The calculations are performed using DFT^54,55 with the Projected Augmented Wave (PAW)^56,57 method implemented in Vienna Ab initio Simulation Package (VASP)⁵⁸ code. All the structures are optimized with the Generalized Gradient Approximation (GGA) of Perdew-Burke-Ernzerhof (PBE)⁵⁹ until the Hellmann-Feynman forces are smaller than 0.001 eV/Å. The plane wave basis is used with 400 eV cutoff energy. The $\mathrm{\Gamma }$-centered 6$\times$6$\times$4 k-grid is used to sample the irreducible BZ of rhombohedral phase with the R$\overline{3}$m space group.

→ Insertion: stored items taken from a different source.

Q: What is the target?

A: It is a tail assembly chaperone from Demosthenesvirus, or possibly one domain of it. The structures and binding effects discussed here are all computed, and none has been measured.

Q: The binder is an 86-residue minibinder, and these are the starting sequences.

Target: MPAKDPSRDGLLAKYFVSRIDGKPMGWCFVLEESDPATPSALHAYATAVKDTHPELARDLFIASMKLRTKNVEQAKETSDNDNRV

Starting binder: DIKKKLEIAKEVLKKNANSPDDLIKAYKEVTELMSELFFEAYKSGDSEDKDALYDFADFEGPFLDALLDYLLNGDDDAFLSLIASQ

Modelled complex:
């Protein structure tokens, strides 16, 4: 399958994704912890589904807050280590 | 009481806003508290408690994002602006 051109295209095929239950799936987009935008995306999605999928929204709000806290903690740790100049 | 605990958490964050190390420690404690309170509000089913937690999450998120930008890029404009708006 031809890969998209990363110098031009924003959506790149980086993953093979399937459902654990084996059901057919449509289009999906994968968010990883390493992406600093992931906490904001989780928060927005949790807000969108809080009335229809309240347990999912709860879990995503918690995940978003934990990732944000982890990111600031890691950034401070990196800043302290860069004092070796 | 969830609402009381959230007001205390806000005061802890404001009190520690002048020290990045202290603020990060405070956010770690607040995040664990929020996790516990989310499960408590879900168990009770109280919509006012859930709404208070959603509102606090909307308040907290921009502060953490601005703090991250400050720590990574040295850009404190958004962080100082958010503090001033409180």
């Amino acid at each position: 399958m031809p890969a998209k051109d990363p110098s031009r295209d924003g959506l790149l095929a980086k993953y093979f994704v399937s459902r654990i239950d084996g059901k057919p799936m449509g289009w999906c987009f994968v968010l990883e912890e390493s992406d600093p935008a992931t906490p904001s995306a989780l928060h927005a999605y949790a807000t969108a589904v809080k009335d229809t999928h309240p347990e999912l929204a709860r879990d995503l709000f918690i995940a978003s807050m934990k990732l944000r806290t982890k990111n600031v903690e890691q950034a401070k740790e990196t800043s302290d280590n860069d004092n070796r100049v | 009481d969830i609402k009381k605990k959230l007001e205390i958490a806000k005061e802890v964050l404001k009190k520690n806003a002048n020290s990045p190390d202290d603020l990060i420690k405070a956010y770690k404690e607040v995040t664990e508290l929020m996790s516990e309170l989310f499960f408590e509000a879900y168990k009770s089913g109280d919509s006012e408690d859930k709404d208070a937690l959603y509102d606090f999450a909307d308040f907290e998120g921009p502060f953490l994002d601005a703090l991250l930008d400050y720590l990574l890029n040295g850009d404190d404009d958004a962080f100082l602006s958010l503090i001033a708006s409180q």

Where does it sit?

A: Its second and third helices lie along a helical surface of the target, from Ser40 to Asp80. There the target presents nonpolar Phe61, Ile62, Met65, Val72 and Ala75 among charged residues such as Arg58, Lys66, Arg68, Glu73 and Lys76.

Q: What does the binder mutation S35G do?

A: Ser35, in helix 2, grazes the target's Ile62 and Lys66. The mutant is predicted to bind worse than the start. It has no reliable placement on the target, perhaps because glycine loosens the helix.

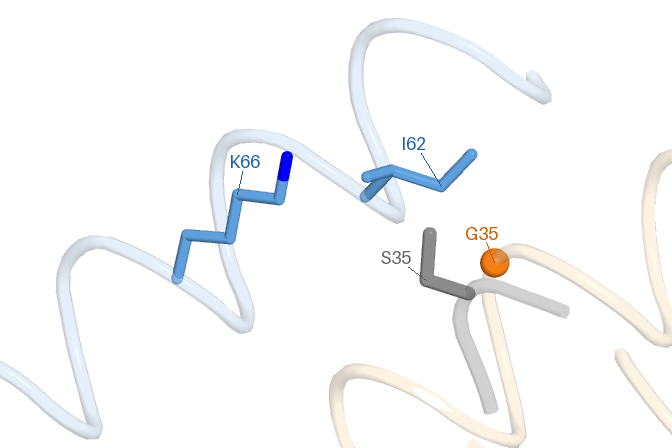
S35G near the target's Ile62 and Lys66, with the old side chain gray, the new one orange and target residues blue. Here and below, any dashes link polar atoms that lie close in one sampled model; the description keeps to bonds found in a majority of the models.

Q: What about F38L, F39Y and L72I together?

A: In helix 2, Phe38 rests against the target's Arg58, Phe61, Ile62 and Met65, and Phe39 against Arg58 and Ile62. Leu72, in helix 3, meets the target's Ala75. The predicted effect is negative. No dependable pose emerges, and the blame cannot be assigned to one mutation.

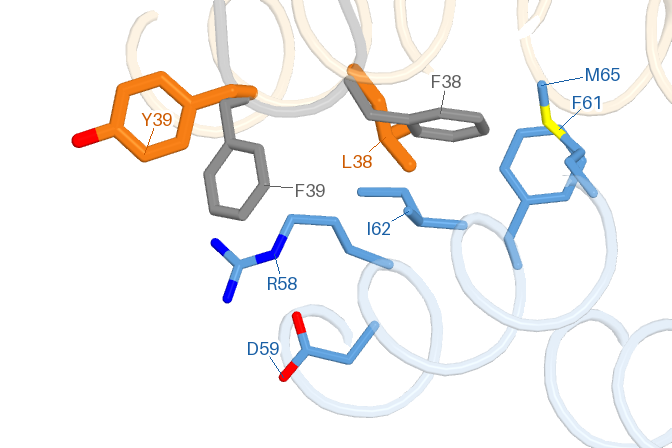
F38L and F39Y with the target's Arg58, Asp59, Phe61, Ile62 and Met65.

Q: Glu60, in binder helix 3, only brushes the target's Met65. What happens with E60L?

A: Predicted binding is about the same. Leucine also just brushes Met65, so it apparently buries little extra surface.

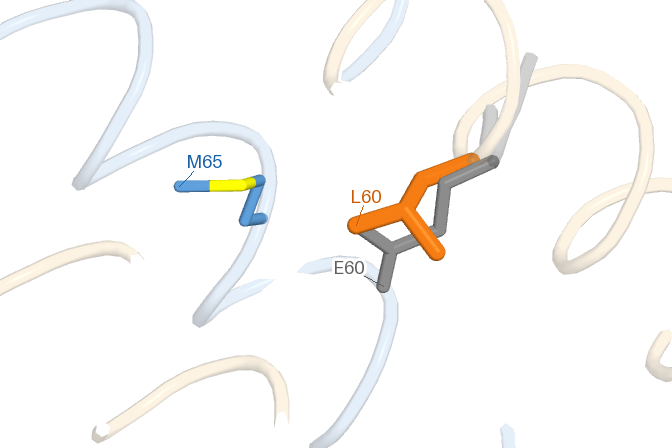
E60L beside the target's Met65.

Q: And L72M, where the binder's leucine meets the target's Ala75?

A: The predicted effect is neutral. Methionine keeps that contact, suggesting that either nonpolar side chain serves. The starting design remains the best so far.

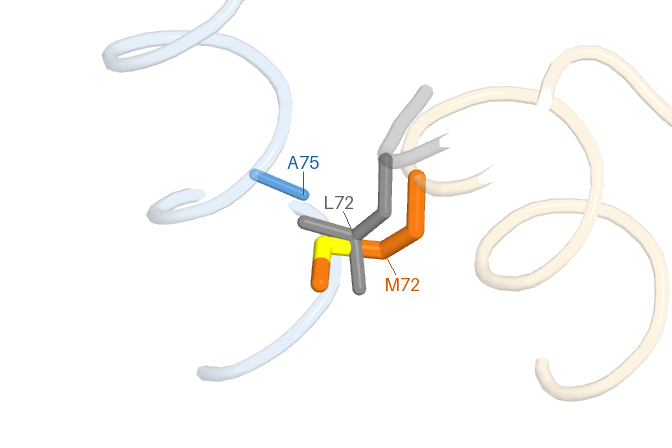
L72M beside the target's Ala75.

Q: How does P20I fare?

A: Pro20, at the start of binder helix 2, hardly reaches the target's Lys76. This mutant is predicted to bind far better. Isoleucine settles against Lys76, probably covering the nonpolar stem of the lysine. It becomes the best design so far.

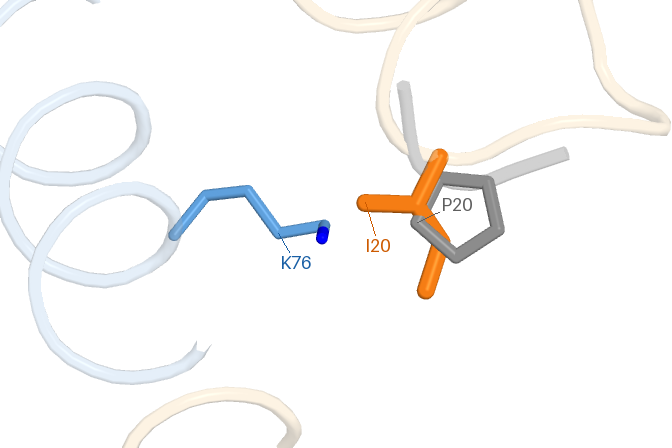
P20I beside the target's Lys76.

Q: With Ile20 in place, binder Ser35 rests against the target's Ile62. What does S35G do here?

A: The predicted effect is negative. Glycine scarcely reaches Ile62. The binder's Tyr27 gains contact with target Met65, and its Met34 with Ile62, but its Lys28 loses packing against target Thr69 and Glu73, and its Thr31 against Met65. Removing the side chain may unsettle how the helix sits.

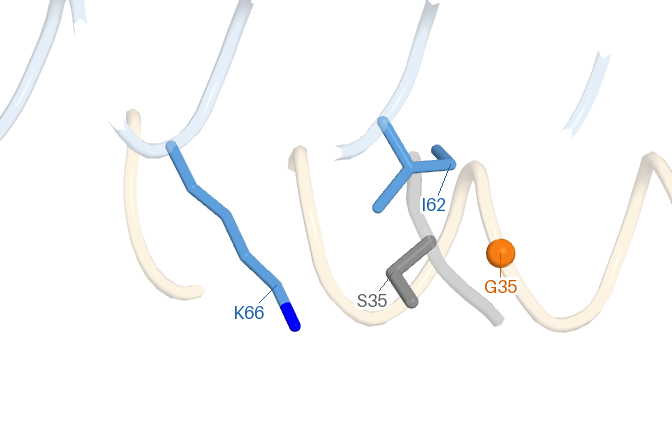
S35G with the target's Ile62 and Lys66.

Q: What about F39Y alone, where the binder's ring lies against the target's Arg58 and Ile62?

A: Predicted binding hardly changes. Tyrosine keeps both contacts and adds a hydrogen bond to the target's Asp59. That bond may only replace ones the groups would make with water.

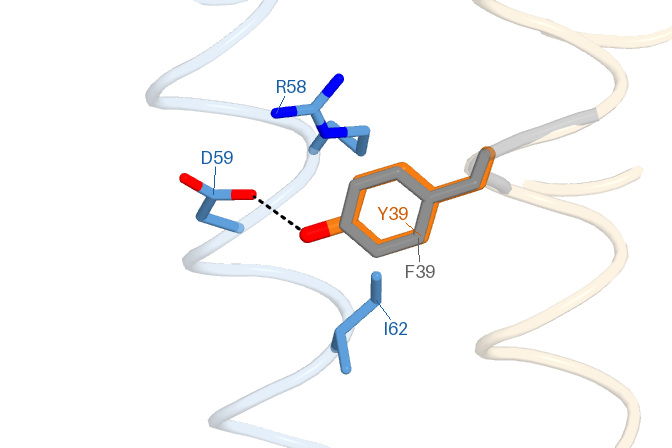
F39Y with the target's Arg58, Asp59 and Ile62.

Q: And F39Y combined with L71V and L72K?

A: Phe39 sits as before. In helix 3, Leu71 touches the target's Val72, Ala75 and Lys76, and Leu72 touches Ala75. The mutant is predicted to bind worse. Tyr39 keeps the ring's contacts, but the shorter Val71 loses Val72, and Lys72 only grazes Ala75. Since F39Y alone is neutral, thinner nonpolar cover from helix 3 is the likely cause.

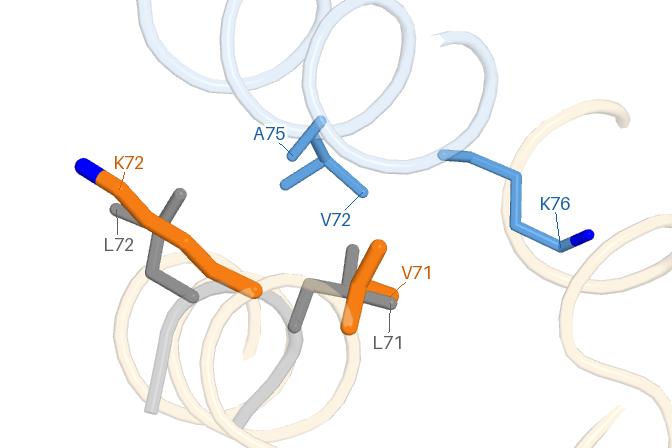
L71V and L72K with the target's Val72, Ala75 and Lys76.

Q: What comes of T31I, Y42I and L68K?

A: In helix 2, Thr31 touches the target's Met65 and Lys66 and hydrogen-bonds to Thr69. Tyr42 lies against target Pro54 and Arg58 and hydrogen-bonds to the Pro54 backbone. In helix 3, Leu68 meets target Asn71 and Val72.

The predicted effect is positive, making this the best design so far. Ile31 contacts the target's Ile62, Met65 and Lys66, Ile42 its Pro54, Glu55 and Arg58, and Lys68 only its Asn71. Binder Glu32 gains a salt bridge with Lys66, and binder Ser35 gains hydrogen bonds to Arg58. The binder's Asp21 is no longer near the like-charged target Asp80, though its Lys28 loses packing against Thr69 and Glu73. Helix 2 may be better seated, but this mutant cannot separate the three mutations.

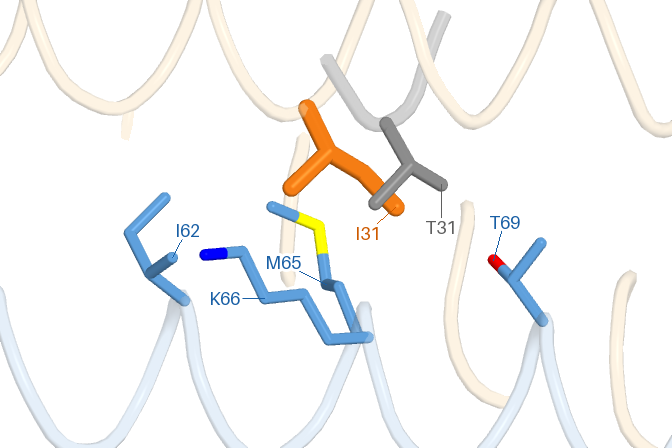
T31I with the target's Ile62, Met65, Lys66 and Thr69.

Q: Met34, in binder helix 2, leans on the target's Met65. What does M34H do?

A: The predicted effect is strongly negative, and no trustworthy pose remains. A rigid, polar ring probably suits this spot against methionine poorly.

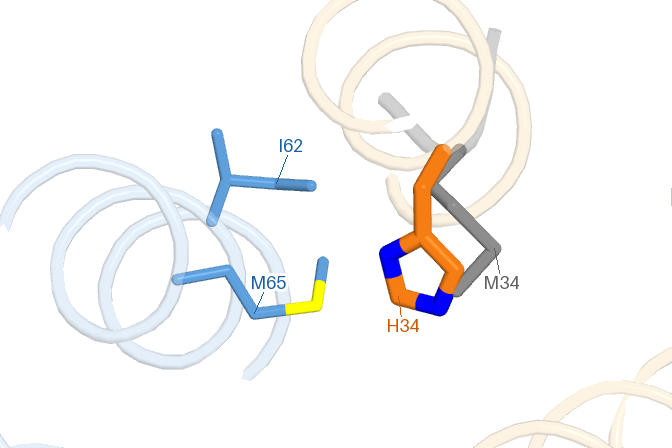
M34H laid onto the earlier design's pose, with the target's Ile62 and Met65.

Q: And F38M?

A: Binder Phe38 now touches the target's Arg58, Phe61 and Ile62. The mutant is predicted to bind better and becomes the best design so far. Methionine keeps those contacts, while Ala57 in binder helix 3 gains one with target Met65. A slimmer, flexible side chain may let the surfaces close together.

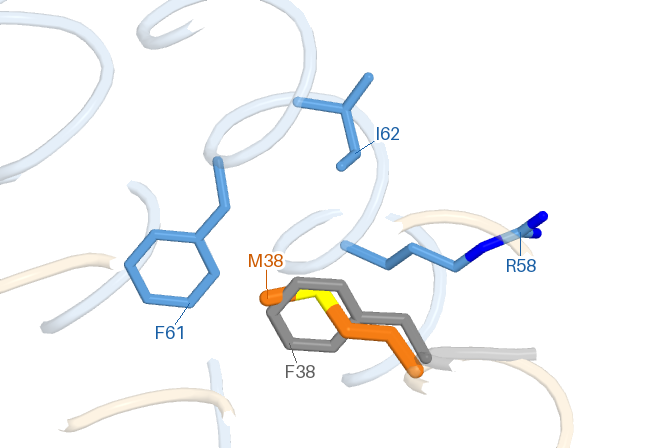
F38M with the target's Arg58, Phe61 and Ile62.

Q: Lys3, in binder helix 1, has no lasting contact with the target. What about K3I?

SOC is included in all calculations except in ionic optimization. The advanced hybrid ${ϵ}_{\mathit{xc}}$ functional (HSE06) including SOC and many-body perturbation methods, G${}_0$W${}_0$@PBE+SOC and G${}_0$W${}_0$@HSE06+SOC are used for the better estimation of the band gap⁶⁰. For this, we have used 4$\times$4$\times$4 k-grid, and the number of bands is set to six times the number of occupied bands. The phonon calculations are performed with 4$\times$4$\times$4 supercells using the PHONOPY package^61,62. In order to investigate the topological properties of the materials, we have performed DFT calculations using fully relativistic norm-conserving pseudopotentials as implemented in the QUANTUM ESPRESSO code⁶³. The results of these DFT calculations are then fed as input to WANNIER90⁶⁴ for constructing a tight-binding model based on Maximally Localized Wannier Functions (MLWFs) with p orbitals of Se, Bi and sp orbitals of Ga, Tl, Sn, Sb, Pb. The surface states and topological invariants are then calculated using the Green’s function method as implemented in the Wannier-TOOLS package⁶⁵.

Author contributions

S.B. and A.P. conceived the project. S.B. supervised overall. A.P. performed all the calculations. A.P., P.B. and M.J. got involved in various discussion to analyze the data. All authors took part in finalizing the manuscript.

Data availibility

The data that support the findings of this study are available from the corresponding author upon reasonable request.

Competing interests

The authors declare no competing interests.

Supplementary Information

The online version contains supplementary material available at 10.1038/s41598-022-26445-y.